When Faulty Technology can Cost Police Lives
By: Abdulloh Benjakat
Published: 28/06/2009 at 12:00 AM
Newspaper section: News
A number of technology-based security measures has been introduced in the strife-torn deep South to tackle militancy and aid police investigations.
But several incidents have proved that authorities cannot absolutely trust the technology, which could lead to misunderstandings among local residents.
Bomb detectors and surveillance cameras are among the tools used to give security authorities an edge in their struggle to restore peace and order.
Known as GT 200, the remote substance detection device is popular among international security forces.
There are more than 100 of them in the South where explosives have now become the insurgents' weapon of choice.
The 700,000 baht GT 200 not only prevents explosions, but can track down bombers by detecting traces of explosives on their clothes.
However, the device has given wrong readings on several occasions and even failed to detect explosive materials, resulting in the loss of life.
Three members of a border patrol police unit were killed in a blast while they were inspecting a suspected bomb planted on a road in Panare district. The GT 200 they were using apparently could not detect traces of explosives.
In another blast in Muang district, security forces narrowly escaped death when a bomb exploded while they were investigating the murder of three officials.
Using a GT 200, security forces scouted the scene of the shooting five times and declared it clear of bombs.

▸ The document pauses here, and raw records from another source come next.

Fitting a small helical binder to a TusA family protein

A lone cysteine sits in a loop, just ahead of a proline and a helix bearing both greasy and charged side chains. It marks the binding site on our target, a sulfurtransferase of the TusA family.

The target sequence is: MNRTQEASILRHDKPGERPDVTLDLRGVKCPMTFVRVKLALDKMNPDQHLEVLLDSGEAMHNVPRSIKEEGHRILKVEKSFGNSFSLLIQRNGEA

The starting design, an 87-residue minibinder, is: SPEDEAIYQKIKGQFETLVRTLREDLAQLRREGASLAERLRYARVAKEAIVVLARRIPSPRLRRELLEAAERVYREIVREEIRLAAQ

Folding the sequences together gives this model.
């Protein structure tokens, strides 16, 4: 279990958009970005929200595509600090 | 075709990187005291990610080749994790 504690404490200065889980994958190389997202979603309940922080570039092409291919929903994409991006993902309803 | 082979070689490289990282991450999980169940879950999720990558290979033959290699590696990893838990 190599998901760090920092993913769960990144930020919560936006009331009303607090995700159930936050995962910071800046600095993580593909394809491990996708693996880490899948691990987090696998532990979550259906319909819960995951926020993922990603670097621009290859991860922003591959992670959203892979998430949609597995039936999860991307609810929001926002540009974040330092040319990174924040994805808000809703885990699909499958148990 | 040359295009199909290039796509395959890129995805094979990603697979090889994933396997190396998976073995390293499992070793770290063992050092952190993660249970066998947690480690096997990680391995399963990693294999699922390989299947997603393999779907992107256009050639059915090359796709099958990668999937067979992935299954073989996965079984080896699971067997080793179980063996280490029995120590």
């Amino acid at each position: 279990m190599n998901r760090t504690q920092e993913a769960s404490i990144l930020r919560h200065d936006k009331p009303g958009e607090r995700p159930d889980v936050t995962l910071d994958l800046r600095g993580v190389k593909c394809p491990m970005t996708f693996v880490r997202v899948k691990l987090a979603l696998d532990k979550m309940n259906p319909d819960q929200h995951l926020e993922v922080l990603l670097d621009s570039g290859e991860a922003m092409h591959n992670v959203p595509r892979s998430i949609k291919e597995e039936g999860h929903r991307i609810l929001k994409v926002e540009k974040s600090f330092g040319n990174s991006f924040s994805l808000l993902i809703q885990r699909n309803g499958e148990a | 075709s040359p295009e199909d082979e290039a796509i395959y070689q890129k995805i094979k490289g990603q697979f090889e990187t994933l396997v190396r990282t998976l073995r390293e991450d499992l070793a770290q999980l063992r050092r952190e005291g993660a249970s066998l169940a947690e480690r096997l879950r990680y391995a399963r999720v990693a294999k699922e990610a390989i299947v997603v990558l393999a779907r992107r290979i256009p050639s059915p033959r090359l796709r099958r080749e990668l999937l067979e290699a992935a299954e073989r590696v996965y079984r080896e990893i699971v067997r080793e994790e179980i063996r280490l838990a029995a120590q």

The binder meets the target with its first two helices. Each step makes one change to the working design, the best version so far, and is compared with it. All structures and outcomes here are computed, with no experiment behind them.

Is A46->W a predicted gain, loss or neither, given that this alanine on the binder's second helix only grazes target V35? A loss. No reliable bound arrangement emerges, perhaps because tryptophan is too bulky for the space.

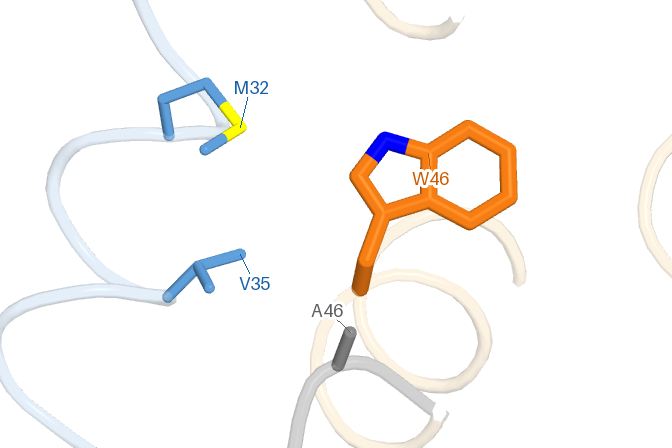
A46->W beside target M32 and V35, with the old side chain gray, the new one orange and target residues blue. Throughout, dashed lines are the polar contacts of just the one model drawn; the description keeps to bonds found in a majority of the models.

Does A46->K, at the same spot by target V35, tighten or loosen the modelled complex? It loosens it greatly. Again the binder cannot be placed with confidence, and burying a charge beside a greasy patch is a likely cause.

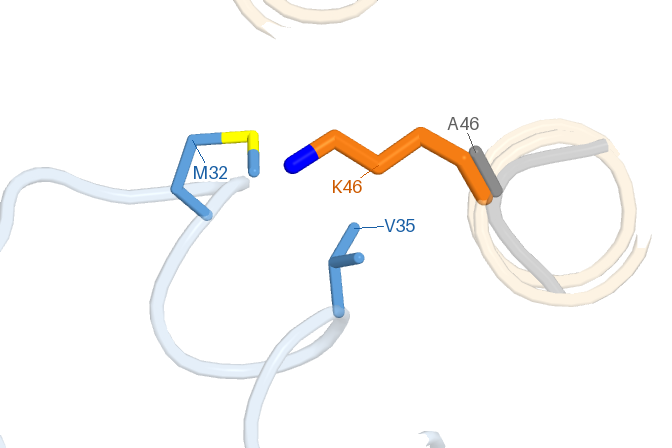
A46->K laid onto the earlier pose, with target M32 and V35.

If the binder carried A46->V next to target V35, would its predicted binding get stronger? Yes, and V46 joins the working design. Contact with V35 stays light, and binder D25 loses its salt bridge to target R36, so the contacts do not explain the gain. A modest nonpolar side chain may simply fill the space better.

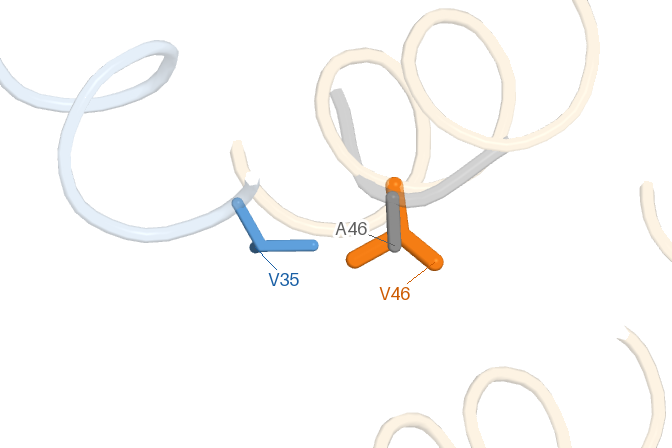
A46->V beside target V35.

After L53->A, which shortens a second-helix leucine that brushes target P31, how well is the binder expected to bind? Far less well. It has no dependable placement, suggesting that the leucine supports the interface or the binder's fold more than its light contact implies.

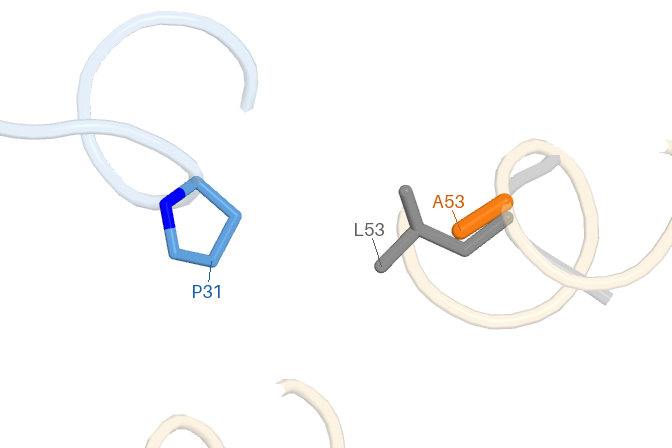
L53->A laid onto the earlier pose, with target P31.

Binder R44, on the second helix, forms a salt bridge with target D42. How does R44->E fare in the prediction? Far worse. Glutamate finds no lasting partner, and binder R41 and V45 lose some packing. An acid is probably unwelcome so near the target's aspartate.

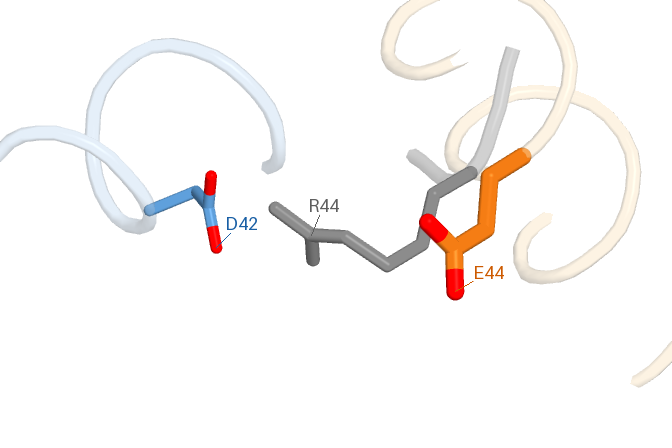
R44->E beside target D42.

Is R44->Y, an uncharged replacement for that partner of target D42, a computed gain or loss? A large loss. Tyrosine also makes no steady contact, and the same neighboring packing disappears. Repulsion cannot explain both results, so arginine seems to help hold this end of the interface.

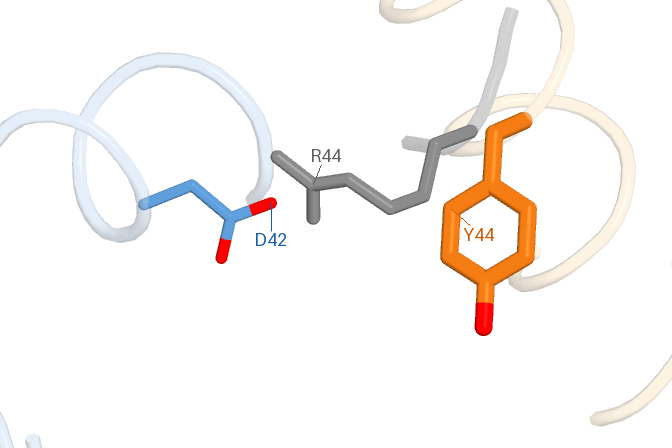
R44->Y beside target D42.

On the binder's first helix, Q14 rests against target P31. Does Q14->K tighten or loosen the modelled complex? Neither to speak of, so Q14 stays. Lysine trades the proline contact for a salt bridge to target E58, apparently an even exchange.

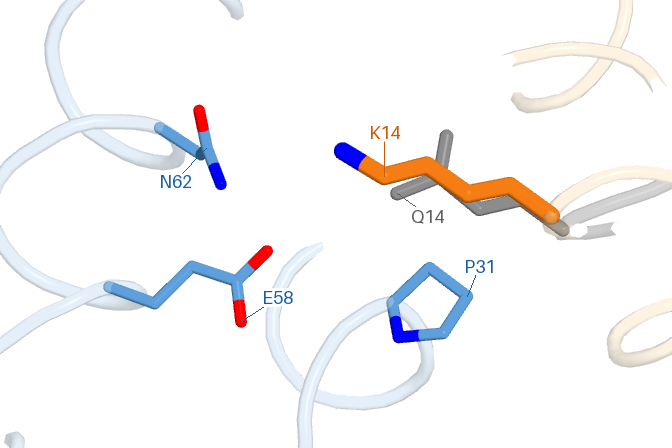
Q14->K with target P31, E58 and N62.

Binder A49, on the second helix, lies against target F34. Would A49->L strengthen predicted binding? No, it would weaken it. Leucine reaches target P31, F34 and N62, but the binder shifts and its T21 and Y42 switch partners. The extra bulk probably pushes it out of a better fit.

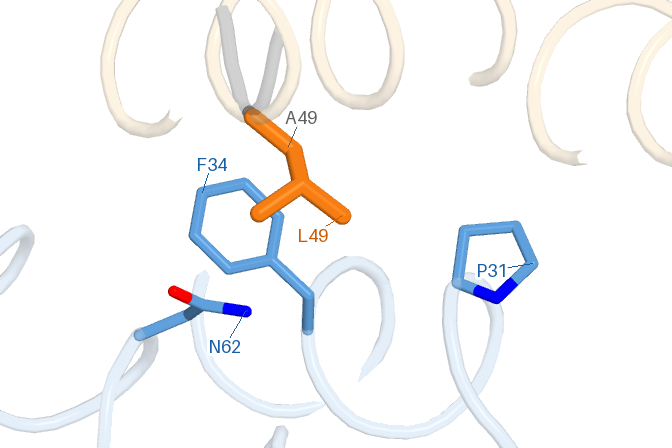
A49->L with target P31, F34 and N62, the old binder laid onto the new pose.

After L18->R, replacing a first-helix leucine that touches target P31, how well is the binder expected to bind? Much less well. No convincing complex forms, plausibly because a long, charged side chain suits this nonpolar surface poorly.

Just as forensic officials began pulling out their tool kits, a bomb went off. It was a sheer luck that no one was hurt.
The deployment of GT 200s has also led to intense stand-offs between security forces and villagers.
Following an ambush in Ban Pakageenor in Nong Chik district in Pattani, security forces sealed off a ponoh school and lined up students for examination for traces of explosives.
The devices readings suggested three of them had traces of explosives on them. The three were detained for questioning only to be released because a conventional investigation could not find evidence to link them with the ambush.
However, their families and neighbours were angered by the incident.
In Yaring district, three men were detained for questioning over a bomb blast after the explosives scanner suggested traces of explosives on them.
An inquiry coupled with witness questioning cleared them of any involvement. They just happened to pass by the blast scene when police were investigating the site.
Similar erroneous readings caused pandemonium at Pattani Hospital.
According to the GT 200, a bomb was inside a briefcase that had been left unattended. But when a bomb disposal squad arrived, their GT 200 found nothing. The briefcase was then opened and found to contain documents and a clock. The owner had left his belongings as he rushed for a kidney dialysis appointment.
In addition, several thousand surveillance cameras which have been installed across the violence-torn region have never become operational.
The equipment procurement was approved under a budget of 972 million baht by the interim government of Surayud Chulanont.
The battle against insurgent attacks in the troubled region is not just about having technology-based security measures. It is also about putting them to good use - otherwise any attempts to solve the problems will be perceived as perfunctory.